[Instructions to follow]
Which lines in the records below mention the word "both"? Copy each one out.

Entries taken from a collection:
[Start of section]

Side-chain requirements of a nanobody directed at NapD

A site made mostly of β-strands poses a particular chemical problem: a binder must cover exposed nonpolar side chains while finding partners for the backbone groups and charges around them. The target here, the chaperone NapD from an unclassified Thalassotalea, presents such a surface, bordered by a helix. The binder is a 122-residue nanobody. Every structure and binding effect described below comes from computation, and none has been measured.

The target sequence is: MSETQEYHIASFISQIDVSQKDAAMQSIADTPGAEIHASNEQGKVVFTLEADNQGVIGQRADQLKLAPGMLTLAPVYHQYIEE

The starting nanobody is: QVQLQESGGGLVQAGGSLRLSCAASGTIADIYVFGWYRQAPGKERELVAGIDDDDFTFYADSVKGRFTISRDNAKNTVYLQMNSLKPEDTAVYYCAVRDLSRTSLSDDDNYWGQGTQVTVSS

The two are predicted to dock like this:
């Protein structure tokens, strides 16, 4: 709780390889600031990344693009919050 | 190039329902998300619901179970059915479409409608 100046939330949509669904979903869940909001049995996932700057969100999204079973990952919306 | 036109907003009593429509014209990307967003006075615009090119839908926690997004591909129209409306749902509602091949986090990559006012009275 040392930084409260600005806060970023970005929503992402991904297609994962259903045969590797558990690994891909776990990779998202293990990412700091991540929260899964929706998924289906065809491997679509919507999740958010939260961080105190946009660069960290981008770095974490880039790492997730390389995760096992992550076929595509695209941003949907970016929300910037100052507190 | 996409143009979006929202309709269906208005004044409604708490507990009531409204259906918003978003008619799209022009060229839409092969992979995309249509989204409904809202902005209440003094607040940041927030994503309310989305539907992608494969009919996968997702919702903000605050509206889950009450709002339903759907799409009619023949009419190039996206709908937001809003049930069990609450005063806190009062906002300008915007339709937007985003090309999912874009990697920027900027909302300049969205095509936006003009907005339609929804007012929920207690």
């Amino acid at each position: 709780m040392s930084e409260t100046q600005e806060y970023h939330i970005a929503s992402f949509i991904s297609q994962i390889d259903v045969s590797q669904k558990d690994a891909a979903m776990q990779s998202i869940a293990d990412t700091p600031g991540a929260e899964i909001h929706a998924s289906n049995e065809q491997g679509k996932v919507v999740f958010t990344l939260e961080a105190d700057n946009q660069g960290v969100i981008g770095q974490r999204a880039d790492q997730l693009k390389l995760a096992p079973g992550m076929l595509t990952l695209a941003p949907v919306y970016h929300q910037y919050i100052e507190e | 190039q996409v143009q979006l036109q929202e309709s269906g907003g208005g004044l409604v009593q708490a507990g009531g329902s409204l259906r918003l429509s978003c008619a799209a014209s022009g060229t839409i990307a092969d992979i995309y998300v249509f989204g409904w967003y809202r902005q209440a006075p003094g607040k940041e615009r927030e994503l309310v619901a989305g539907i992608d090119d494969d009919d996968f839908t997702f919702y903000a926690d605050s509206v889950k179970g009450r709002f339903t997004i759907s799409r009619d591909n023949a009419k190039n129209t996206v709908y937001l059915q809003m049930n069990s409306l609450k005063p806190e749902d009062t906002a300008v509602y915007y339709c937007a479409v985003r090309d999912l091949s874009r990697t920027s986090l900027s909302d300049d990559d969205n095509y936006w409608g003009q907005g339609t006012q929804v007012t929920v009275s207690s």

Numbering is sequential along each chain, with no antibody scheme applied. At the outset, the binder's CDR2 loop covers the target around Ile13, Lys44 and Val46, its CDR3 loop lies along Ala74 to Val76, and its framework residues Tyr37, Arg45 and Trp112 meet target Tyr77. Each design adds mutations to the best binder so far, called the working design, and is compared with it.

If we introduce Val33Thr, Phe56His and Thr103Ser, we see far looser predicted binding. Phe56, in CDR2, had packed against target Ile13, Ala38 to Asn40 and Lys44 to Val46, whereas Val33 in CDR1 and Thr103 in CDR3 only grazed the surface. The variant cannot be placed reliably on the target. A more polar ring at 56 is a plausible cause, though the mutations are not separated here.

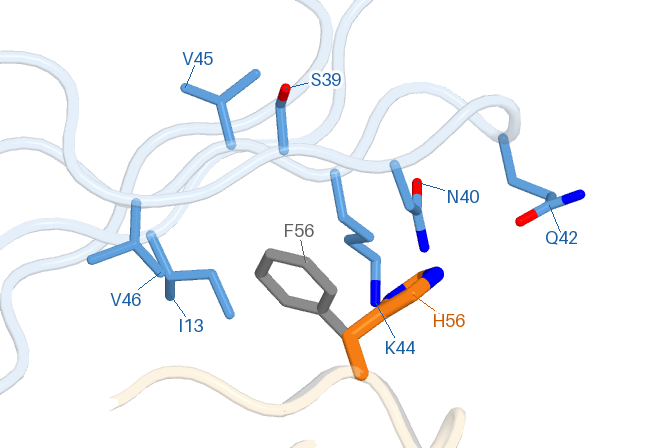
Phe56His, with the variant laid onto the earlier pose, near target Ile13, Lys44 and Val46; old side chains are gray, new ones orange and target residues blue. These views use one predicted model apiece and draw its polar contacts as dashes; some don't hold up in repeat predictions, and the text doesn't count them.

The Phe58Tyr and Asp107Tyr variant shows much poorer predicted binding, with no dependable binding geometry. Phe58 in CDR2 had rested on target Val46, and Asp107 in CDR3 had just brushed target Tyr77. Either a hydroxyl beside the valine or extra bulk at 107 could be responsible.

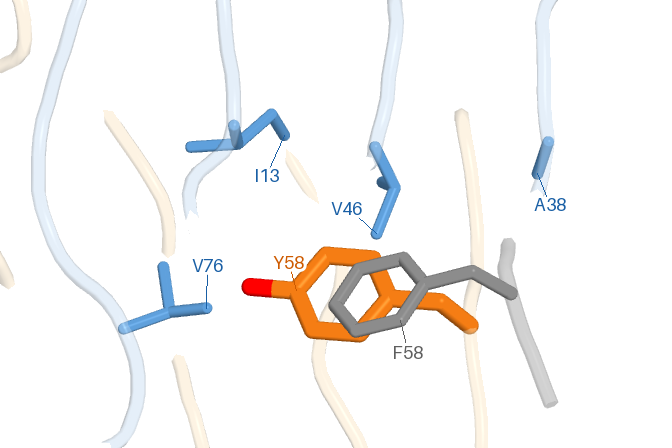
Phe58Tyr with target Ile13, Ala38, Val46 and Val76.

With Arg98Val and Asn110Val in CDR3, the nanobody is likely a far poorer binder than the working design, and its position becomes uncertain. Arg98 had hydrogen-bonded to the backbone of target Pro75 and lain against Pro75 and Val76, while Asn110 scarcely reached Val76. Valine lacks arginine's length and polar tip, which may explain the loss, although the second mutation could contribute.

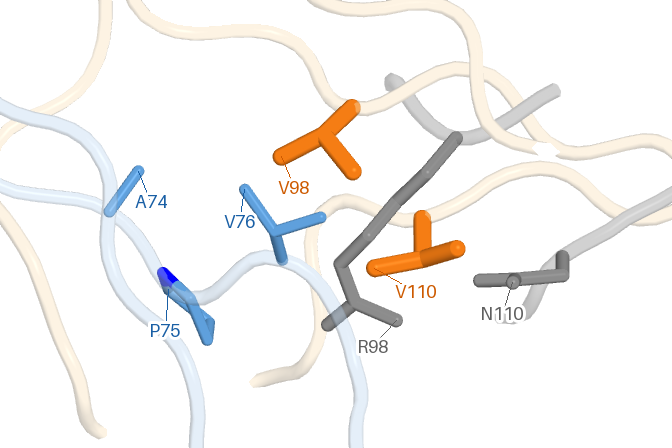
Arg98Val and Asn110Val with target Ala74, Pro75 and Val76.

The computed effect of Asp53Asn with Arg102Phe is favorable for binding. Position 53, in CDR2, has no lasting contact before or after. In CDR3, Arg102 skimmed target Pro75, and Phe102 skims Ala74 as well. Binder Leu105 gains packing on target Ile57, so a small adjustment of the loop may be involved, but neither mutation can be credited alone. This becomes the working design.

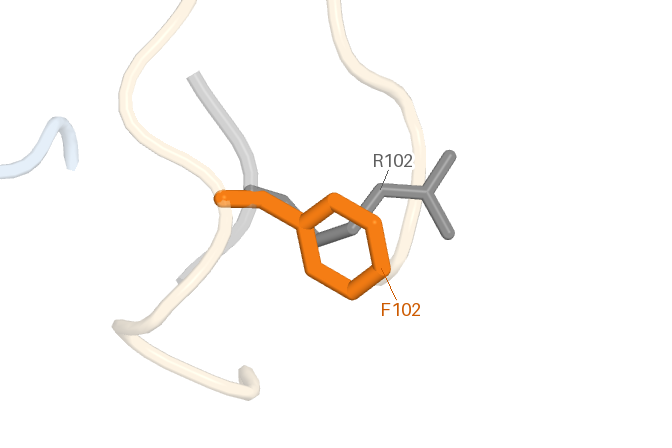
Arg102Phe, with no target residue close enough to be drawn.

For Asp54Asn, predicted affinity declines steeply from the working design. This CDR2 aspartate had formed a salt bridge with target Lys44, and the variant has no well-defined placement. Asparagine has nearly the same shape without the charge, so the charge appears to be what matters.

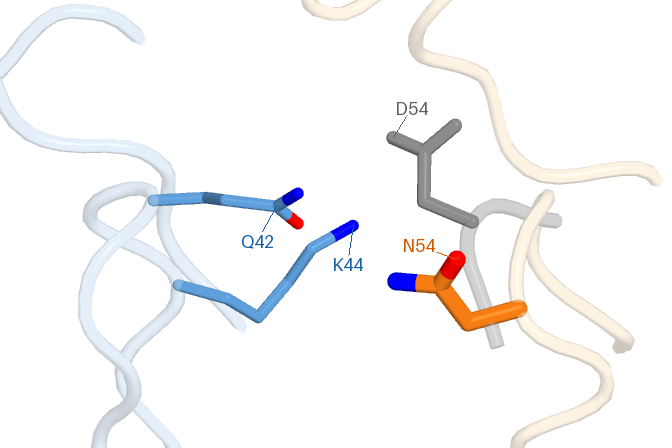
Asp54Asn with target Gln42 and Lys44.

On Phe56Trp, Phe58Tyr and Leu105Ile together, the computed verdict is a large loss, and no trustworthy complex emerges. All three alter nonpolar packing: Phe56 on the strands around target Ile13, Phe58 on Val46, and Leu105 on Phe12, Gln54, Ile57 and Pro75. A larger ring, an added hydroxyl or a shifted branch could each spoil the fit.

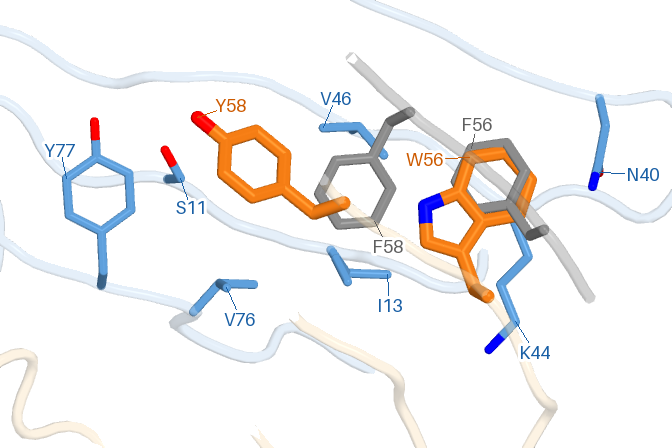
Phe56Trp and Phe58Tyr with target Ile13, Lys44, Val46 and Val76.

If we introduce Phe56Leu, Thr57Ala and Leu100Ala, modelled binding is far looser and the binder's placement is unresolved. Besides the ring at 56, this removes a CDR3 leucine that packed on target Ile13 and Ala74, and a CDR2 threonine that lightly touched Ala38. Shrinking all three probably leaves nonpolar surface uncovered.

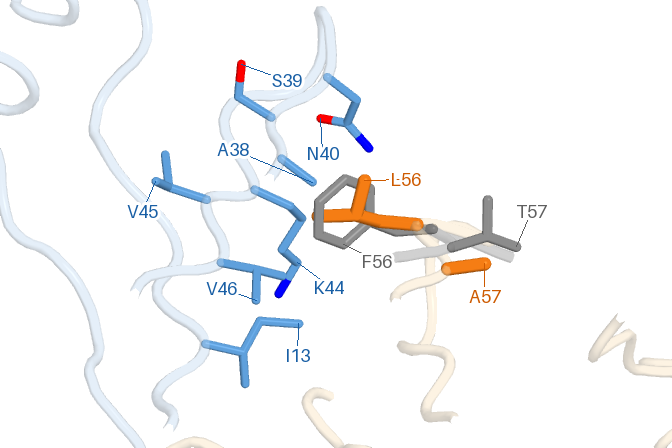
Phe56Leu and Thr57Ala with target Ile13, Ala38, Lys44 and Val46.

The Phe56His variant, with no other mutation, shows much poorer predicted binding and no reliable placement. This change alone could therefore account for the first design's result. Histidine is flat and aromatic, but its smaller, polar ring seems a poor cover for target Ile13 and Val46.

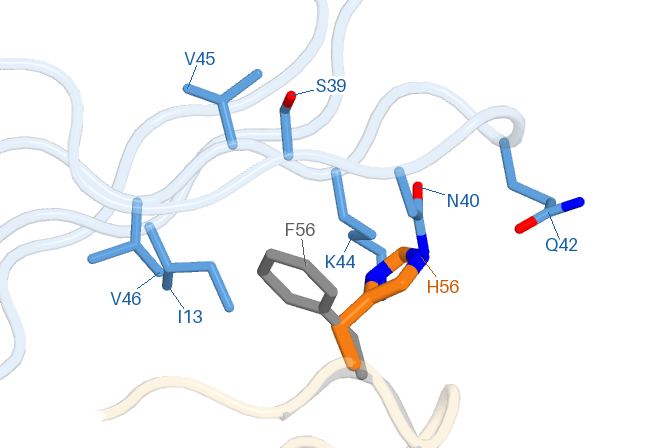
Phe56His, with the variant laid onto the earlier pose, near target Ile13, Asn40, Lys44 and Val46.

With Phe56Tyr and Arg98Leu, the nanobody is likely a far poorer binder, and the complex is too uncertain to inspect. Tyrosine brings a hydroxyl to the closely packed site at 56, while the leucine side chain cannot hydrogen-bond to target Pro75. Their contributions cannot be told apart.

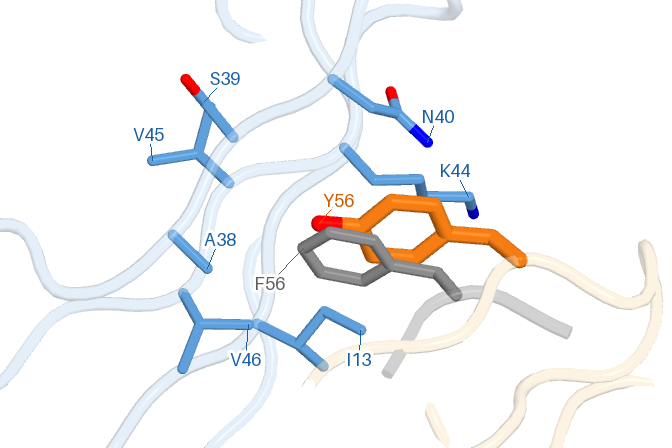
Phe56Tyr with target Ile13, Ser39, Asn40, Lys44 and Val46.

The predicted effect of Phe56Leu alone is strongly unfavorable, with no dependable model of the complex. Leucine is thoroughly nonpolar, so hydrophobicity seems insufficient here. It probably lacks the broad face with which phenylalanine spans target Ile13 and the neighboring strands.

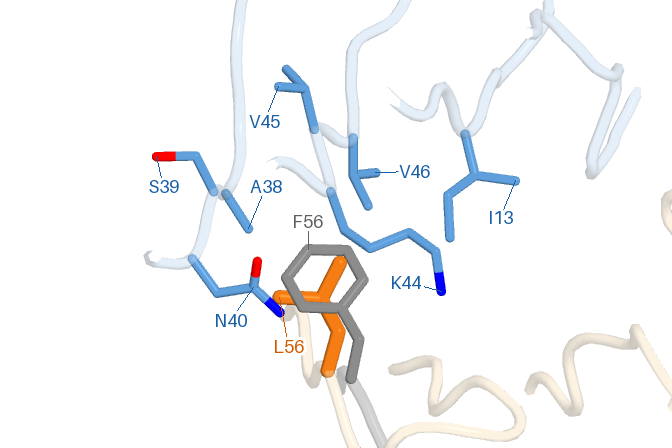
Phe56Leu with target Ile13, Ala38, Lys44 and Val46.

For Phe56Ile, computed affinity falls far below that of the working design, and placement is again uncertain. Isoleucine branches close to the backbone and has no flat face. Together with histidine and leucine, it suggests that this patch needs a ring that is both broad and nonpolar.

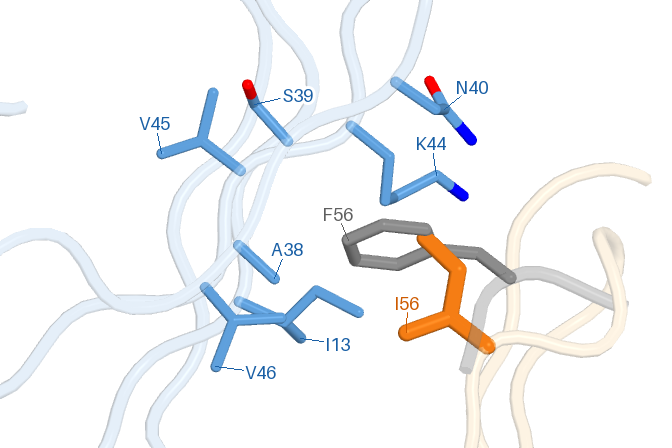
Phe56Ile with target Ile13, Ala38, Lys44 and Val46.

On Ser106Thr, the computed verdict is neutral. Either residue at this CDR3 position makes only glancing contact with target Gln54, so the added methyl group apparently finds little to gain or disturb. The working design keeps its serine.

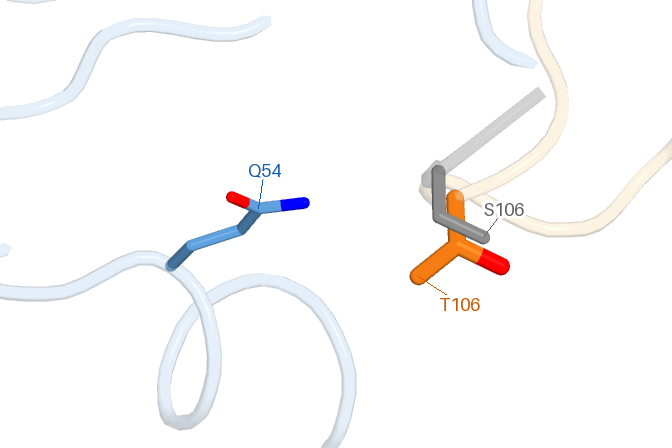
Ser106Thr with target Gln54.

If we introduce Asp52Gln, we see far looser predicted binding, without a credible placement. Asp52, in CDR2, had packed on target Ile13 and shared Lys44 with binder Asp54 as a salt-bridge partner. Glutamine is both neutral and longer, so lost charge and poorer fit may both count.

[End of section]

[Finished task]
For Phe56Ile, computed affinity falls far below that of the working design, and placement is again uncertain. Isoleucine branches close to the backbone and has no flat face. Together with histidine and leucine, it suggests that this patch needs a ring that is both broad and nonpolar.
If we introduce Asp52Gln, we see far looser predicted binding, without a credible placement. Asp52, in CDR2, had packed on target Ile13 and shared Lys44 with binder Asp54 as a salt-bridge partner. Glutamine is both neutral and longer, so lost charge and poorer fit may both count.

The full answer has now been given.